→ **Requirement**: Print the listing exactly, but only as far as the line containing "Computed backbone of". The first line and that line are both included.
--------------------------------
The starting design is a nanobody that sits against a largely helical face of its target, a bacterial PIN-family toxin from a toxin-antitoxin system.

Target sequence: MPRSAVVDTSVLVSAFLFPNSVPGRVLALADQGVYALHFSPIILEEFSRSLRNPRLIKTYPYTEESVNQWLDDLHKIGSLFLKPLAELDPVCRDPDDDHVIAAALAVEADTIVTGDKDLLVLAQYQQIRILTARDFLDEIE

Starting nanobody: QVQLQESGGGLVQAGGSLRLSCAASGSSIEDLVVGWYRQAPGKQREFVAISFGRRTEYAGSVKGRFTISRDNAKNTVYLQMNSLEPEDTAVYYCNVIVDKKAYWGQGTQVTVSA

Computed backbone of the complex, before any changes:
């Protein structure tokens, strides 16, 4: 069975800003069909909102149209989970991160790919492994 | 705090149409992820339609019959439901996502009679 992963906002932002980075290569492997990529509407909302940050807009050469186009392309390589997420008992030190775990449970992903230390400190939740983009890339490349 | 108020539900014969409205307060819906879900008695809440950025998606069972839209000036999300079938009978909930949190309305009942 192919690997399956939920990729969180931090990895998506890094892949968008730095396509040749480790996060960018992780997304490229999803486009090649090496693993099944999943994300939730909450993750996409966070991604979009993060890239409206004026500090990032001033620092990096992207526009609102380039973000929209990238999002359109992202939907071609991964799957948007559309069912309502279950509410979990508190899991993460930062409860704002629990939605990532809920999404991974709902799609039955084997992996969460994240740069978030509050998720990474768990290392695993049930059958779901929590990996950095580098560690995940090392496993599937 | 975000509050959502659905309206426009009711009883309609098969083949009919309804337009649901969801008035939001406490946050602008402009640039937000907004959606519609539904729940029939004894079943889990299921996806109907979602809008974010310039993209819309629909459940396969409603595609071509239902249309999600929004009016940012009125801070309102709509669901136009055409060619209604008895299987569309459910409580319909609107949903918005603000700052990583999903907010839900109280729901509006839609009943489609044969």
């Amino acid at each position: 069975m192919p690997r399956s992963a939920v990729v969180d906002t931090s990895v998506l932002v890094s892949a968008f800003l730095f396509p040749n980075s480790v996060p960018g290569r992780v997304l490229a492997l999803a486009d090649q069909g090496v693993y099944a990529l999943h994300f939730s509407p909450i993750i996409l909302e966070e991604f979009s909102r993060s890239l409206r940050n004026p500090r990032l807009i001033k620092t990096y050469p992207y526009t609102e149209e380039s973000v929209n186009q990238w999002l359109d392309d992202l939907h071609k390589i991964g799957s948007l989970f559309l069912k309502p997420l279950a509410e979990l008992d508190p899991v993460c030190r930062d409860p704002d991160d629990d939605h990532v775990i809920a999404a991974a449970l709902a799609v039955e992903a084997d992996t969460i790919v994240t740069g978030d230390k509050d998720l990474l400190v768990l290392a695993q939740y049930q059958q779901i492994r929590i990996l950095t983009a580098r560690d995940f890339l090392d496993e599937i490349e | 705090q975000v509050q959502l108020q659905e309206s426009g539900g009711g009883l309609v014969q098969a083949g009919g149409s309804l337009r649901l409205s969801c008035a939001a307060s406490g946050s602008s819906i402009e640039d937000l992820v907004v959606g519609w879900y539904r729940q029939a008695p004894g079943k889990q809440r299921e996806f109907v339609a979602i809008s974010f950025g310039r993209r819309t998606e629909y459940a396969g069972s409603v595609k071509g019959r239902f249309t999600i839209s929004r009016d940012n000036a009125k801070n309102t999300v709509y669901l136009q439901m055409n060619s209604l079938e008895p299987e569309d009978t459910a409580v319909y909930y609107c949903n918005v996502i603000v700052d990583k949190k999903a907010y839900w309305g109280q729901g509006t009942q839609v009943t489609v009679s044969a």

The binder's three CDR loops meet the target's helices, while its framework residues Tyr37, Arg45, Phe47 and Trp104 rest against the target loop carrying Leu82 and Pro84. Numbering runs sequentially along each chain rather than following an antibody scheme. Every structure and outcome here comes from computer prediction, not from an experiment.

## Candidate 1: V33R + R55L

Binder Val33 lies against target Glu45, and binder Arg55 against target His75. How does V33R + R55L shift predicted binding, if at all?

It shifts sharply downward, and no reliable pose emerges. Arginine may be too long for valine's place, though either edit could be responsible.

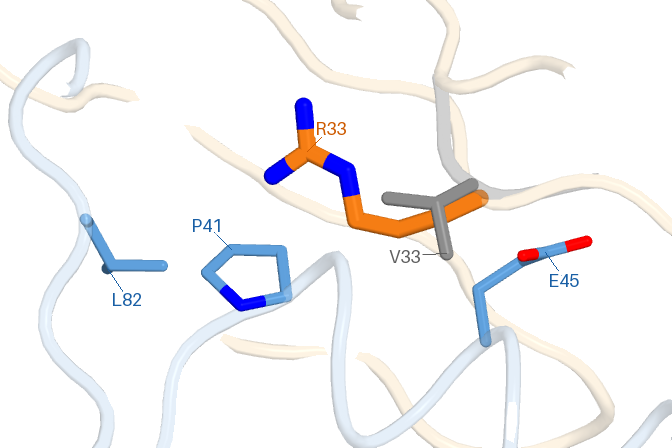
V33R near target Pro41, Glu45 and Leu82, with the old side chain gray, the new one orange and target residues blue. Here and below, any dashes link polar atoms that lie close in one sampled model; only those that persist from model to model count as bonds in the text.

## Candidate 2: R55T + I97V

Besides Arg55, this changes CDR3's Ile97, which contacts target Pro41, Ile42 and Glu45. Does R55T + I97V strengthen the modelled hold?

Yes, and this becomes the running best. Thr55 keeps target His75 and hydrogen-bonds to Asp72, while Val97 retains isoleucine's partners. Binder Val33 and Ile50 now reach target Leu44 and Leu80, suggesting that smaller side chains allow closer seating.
--------------------------------
→ **Written reply**:
The starting design is a nanobody that sits against a largely helical face of its target, a bacterial PIN-family toxin from a toxin-antitoxin system.

Target sequence: MPRSAVVDTSVLVSAFLFPNSVPGRVLALADQGVYALHFSPIILEEFSRSLRNPRLIKTYPYTEESVNQWLDDLHKIGSLFLKPLAELDPVCRDPDDDHVIAAALAVEADTIVTGDKDLLVLAQYQQIRILTARDFLDEIE

Starting nanobody: QVQLQESGGGLVQAGGSLRLSCAASGSSIEDLVVGWYRQAPGKQREFVAISFGRRTEYAGSVKGRFTISRDNAKNTVYLQMNSLEPEDTAVYYCNVIVDKKAYWGQGTQVTVSA

Computed backbone of the complex, before any changes:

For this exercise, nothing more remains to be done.